== Segment start ==

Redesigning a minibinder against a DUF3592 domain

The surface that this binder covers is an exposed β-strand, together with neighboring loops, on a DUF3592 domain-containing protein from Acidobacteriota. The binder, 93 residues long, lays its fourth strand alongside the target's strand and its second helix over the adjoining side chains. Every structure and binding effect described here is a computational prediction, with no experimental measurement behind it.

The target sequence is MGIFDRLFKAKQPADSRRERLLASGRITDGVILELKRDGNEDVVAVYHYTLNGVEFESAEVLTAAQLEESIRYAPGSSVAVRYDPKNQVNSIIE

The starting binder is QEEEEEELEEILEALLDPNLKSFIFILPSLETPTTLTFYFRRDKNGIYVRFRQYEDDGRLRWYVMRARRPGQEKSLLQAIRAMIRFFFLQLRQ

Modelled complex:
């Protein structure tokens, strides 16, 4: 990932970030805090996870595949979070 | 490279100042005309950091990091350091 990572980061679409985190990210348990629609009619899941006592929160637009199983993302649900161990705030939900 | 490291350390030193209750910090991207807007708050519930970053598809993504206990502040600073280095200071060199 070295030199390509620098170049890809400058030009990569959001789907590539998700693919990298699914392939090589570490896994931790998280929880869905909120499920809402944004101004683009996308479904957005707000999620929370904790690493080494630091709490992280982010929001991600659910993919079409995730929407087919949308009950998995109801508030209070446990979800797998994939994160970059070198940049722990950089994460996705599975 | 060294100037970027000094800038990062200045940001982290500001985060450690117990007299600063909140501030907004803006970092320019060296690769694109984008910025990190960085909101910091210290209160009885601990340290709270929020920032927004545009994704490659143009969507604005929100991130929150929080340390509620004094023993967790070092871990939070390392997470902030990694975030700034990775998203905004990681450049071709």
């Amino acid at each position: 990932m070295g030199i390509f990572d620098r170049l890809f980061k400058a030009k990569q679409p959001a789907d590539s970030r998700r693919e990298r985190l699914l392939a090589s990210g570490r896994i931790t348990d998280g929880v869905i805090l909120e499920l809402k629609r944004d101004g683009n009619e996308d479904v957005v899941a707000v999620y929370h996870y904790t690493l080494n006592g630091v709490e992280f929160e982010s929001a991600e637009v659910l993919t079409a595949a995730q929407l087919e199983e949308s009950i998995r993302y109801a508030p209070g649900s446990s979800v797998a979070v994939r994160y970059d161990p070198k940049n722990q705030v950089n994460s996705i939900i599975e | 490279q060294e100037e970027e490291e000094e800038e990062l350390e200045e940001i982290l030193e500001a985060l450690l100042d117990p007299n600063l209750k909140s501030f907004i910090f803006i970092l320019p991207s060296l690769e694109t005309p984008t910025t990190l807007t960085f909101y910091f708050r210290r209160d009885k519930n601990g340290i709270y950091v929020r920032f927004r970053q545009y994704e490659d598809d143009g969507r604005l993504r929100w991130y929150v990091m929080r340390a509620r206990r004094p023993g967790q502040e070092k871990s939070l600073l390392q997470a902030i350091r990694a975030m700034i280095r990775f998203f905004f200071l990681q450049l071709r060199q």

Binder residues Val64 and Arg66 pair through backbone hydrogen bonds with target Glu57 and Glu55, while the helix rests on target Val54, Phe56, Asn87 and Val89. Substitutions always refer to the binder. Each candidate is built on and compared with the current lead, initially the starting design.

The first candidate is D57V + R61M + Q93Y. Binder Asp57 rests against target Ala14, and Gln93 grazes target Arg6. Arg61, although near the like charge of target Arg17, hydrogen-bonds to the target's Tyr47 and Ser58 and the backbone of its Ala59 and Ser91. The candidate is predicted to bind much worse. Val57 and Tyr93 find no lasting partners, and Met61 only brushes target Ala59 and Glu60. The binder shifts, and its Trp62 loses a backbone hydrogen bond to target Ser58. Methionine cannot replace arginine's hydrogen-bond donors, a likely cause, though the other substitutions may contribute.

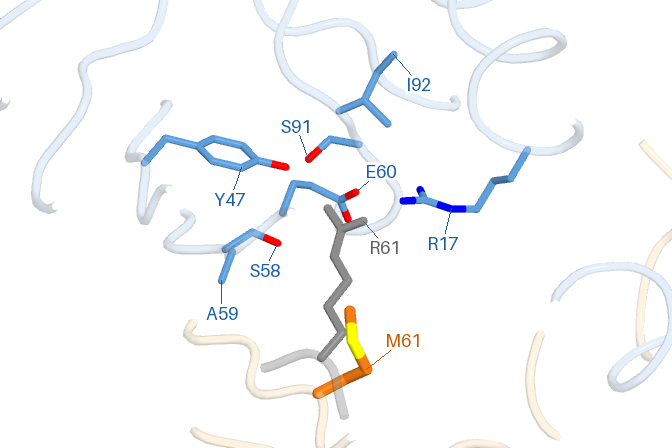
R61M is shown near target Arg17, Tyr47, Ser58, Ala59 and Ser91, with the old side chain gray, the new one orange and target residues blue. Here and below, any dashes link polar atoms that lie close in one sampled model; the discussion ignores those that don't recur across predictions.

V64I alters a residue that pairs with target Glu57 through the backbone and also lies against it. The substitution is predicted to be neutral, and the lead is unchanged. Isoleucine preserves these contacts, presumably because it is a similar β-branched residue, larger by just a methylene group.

== Segment end ==

Task item
Search the material for the word "starting" and copy each line where it occurs.

Result for this task
The starting binder is QEEEEEELEEILEALLDPNLKSFIFILPSLETPTTLTFYFRRDKNGIYVRFRQYEDDGRLRWYVMRARRPGQEKSLLQAIRAMIRFFFLQLRQ
Binder residues Val64 and Arg66 pair through backbone hydrogen bonds with target Glu57 and Glu55, while the helix rests on target Val54, Phe56, Asn87 and Val89. Substitutions always refer to the binder. Each candidate is built on and compared with the current lead, initially the starting design.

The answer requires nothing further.